Benefiting from the self-attention mechanism, Transformer models have attained impressive contextual comprehension capabilities for lengthy texts. The requirements of high-throughput inference arise as the large language models (LLMs) become increasingly prevalent, which calls for large-scale token parallel processing (LTPP). However, existing dynamic sparse accelerators struggle to effectively handle LTPP, as they solely focus on separate stage optimization, and with most efforts confined to computational enhancements. By re-examining the end-to-end flow of dynamic sparse acceleration, we pinpoint an ever-overlooked opportunity that the LTPP can exploit the intrinsic coordination among stages to avoid excessive memory access and redundant computation. Motivated by our observation, we present SOFA, a cross-stage compute-memory efficient algorithm-hardware co-design, which is tailored to tackle the challenges posed by LTPP of Transformer inference effectively. We first propose a novel leading zero computing paradigm, which predicts attention sparsity by using log-based add-only operations to avoid the significant overhead of prediction. Then, a distributed sorting and a sorted updating FlashAttention mechanism are proposed with a cross-stage coordinated tiling principle, which enables fine-grained and lightweight coordination among stages, helping optimize memory access and latency. Further, we propose a SOFA accelerator to support these optimizations efficiently. Extensive experiments on 20 benchmarks show that SOFA achieves $9.5\times$ speed up and $71.5\times$ higher energy efficiency than Nvidia A100 GPU. Compared to 8 SOTA accelerators, SOFA achieves an average $15.8\times$ energy efficiency, $10.3\times$ area efficiency and $9.3\times$ speed up, respectively.

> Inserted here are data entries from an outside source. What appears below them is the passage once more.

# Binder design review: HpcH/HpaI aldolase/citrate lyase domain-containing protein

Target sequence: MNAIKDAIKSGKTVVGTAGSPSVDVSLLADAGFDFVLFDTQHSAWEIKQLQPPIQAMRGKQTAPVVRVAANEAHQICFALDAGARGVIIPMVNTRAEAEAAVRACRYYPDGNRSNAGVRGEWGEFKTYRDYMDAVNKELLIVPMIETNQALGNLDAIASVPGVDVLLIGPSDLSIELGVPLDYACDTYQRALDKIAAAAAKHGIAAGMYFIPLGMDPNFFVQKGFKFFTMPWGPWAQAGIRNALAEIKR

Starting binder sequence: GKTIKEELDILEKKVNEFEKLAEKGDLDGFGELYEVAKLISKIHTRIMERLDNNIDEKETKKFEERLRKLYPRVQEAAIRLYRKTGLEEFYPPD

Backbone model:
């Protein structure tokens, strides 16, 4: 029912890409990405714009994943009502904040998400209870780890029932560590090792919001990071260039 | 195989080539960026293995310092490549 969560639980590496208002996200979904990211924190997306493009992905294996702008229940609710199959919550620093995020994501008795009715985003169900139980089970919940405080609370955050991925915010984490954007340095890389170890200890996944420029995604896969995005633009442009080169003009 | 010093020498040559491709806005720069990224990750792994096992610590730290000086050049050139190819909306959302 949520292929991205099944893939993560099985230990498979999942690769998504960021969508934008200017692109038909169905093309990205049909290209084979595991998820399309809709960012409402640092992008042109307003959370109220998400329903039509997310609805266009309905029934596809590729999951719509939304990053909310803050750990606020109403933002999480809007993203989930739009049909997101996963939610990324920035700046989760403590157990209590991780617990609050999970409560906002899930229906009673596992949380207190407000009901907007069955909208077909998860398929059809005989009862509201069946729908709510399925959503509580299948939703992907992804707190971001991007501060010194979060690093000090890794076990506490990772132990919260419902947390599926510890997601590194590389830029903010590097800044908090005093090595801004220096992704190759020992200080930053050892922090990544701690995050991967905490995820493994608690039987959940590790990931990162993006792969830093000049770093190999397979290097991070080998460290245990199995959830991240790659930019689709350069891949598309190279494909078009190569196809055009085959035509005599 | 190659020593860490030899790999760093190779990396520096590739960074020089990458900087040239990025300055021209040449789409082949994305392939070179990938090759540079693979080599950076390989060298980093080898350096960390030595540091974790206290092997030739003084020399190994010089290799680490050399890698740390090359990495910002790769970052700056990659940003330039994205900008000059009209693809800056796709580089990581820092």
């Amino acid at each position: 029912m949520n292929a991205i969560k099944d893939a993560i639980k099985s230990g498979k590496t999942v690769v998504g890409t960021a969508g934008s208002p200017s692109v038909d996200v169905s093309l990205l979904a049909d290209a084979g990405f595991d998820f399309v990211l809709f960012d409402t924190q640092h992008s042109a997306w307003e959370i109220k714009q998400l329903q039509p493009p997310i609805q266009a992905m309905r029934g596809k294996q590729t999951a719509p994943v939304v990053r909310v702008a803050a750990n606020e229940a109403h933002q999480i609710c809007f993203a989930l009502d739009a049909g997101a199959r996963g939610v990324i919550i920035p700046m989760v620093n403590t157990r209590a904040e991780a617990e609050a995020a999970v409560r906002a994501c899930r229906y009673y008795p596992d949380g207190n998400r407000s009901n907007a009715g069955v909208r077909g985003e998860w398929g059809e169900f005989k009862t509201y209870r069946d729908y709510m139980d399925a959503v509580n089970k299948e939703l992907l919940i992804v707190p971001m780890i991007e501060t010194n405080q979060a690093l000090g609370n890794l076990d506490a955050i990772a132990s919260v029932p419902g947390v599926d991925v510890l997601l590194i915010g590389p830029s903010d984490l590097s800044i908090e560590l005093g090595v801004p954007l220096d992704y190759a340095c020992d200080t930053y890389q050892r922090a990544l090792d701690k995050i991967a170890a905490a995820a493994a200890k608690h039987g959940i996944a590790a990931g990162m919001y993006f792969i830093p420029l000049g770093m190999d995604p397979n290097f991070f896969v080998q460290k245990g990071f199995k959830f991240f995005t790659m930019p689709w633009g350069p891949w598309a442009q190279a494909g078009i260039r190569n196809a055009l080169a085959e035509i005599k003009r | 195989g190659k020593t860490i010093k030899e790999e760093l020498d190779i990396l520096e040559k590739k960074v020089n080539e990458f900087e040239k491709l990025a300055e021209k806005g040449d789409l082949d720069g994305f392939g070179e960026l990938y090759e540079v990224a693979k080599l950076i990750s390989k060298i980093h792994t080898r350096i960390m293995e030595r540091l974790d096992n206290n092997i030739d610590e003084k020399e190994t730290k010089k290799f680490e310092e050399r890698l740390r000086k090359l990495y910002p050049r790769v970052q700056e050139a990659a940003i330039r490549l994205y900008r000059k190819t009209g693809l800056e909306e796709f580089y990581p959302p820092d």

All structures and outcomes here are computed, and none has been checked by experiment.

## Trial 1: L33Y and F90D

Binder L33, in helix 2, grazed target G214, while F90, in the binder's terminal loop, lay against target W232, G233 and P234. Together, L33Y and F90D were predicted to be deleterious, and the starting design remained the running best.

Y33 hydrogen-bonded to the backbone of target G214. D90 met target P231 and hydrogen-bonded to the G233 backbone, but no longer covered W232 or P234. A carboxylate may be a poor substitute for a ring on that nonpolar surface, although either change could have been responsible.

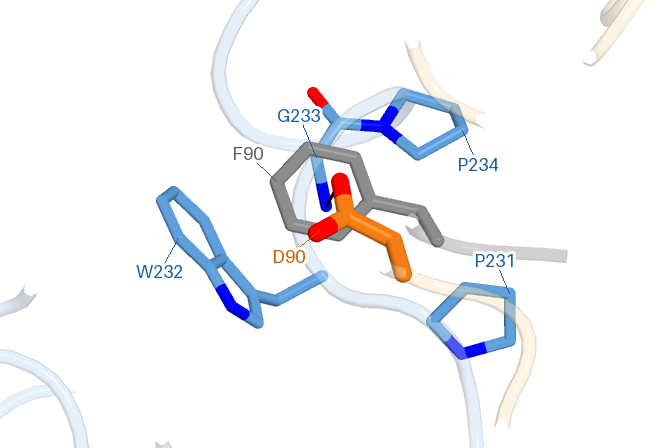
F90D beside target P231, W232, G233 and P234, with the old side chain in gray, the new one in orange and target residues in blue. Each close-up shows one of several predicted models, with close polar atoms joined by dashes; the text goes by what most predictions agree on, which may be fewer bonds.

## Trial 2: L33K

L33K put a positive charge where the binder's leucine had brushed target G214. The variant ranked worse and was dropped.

翻译：得益于自注意力机制，Transformer模型在处理长文本时展现出卓越的上下文理解能力。随着大语言模型日益普及，高吞吐量推理需求应运而生，这要求大规模令牌并行处理。然而，现有的动态稀疏加速器难以有效应对LTPP，因为它们仅关注独立阶段的优化，且多数工作局限于计算增强。通过重新审视动态稀疏加速的端到端流程，我们发现了一个长期被忽视的机遇：LTPP可利用阶段间的内在协同性，避免过度的内存访问和冗余计算。基于这一观察，我们提出了SOFA，一种跨阶段计算-内存高效算法-硬件协同设计，专门为有效应对Transformer推理中LTPP带来的挑战而定制。我们首先提出了一种新颖的前导零计算范式，通过基于对数的纯加法操作预测注意力稀疏性，以避免预测带来的显著开销。随后，基于跨阶段协同分块原则，我们提出了分布式排序和排序更新FlashAttention机制，实现了阶段间细粒度、轻量级的协同，有助于优化内存访问和延迟。进一步，我们设计了SOFA加速器以高效支持这些优化。在20个基准测试上的广泛实验表明，SOFA相比Nvidia A100 GPU实现了$9.5\times$的加速和$71.5\times$的能效提升。与8个先进加速器相比，SOFA平均分别实现了$15.8\times$的能效、$10.3\times$的面积效率和$9.3\times$的加速。